Write out the data exactly from its first line onward, ending with the line in which "The predicted pose" appears.

**********

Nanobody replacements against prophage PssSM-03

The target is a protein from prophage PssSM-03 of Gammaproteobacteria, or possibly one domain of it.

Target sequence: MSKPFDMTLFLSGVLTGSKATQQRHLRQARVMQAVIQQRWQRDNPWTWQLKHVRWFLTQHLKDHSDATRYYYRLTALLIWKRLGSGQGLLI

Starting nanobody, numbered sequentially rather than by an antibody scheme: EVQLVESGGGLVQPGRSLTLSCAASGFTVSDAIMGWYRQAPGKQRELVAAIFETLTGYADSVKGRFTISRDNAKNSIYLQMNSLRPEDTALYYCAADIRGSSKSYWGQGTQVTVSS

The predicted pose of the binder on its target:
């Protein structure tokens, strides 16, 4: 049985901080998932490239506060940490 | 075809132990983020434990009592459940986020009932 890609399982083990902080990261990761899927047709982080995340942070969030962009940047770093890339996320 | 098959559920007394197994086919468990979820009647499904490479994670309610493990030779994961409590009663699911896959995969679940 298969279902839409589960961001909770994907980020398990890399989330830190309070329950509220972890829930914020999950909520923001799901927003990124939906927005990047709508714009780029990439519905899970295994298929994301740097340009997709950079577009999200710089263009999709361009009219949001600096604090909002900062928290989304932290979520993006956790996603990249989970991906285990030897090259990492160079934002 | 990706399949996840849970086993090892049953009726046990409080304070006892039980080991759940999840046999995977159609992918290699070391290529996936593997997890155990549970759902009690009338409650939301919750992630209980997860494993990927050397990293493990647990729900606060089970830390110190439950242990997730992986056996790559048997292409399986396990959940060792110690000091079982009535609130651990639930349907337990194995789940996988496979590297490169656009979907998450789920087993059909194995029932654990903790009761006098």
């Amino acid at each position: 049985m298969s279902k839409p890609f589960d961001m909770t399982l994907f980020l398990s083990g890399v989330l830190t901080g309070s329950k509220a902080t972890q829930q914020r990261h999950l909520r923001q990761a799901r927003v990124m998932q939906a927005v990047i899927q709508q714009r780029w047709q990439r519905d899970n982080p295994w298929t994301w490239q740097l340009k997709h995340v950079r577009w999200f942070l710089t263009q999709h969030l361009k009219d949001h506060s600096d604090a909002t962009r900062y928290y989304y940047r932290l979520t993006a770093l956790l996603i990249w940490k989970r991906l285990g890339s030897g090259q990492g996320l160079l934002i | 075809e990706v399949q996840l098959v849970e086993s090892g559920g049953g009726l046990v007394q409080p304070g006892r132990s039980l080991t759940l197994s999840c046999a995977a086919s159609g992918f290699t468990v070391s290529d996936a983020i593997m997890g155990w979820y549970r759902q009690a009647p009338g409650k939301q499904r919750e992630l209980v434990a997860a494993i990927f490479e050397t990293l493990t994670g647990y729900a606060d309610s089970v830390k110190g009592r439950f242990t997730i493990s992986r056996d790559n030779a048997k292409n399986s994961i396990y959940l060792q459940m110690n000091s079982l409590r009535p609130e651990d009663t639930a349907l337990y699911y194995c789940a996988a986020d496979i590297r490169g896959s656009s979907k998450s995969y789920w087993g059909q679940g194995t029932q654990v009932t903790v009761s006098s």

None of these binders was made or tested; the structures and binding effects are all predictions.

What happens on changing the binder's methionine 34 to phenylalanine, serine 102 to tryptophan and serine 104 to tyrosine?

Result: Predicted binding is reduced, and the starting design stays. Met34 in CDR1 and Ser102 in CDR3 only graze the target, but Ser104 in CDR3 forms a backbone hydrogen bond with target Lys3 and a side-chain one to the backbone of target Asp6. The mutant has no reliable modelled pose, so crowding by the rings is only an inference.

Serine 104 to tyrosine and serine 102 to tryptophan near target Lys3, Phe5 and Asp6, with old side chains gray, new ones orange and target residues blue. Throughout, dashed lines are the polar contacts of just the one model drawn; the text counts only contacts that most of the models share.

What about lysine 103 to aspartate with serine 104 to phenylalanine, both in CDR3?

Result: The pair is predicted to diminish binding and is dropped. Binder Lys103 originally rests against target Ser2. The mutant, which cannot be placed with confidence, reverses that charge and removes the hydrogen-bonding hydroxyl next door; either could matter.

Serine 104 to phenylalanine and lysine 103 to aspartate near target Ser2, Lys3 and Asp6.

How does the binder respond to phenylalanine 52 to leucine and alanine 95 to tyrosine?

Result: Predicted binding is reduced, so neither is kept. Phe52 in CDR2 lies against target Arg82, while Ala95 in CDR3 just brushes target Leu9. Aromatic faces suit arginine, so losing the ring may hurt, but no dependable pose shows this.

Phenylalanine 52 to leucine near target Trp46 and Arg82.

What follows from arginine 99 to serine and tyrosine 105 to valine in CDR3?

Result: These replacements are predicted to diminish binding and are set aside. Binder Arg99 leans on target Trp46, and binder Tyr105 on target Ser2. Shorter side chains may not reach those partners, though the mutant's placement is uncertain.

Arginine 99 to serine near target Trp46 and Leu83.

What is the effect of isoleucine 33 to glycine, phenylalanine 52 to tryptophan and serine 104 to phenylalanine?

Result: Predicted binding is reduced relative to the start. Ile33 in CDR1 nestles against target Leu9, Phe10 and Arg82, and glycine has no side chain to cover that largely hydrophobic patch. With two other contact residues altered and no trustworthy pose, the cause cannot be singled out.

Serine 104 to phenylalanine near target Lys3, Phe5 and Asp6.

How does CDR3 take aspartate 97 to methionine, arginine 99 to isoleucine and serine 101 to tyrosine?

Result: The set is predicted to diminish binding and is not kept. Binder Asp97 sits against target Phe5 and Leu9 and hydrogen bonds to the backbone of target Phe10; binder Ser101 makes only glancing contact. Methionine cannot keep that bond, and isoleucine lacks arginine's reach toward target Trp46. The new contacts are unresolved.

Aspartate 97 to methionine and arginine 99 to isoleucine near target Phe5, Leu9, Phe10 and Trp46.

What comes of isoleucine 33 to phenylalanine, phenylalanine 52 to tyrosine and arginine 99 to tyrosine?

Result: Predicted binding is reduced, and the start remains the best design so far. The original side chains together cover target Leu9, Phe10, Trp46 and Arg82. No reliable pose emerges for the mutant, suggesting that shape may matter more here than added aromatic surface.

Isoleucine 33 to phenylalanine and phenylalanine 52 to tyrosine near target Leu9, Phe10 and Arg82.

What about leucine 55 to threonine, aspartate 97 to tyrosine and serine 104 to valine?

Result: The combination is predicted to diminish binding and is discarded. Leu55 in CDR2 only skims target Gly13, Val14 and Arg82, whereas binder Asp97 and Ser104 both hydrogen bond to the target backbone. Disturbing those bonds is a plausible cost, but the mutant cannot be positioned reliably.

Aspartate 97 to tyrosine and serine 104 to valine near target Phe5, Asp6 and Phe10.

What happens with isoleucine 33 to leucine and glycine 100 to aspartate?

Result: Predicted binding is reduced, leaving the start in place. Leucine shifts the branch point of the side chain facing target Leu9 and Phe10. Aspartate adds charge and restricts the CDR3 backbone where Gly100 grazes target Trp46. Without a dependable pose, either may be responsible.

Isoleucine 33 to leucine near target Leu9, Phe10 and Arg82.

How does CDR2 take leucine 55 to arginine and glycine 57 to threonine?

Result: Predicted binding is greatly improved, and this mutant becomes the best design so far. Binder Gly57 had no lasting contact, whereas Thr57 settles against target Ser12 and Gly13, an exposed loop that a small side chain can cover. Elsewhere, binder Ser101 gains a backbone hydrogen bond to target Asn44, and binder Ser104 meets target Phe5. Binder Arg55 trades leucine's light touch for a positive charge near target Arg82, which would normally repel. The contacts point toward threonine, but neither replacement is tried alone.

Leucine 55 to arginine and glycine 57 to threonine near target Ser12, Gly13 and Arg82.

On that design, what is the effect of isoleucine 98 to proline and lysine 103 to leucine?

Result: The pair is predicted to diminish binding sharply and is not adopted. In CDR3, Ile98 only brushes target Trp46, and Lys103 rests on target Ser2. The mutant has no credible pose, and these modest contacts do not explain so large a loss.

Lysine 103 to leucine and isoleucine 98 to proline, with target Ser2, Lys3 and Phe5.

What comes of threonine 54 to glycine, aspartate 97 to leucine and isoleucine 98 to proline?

**********

_SOLVED EXERCISE_.
Nanobody replacements against prophage PssSM-03

The target is a protein from prophage PssSM-03 of Gammaproteobacteria, or possibly one domain of it.

Target sequence: MSKPFDMTLFLSGVLTGSKATQQRHLRQARVMQAVIQQRWQRDNPWTWQLKHVRWFLTQHLKDHSDATRYYYRLTALLIWKRLGSGQGLLI

Starting nanobody, numbered sequentially rather than by an antibody scheme: EVQLVESGGGLVQPGRSLTLSCAASGFTVSDAIMGWYRQAPGKQRELVAAIFETLTGYADSVKGRFTISRDNAKNSIYLQMNSLRPEDTALYYCAADIRGSSKSYWGQGTQVTVSS

The predicted pose of the binder on its target:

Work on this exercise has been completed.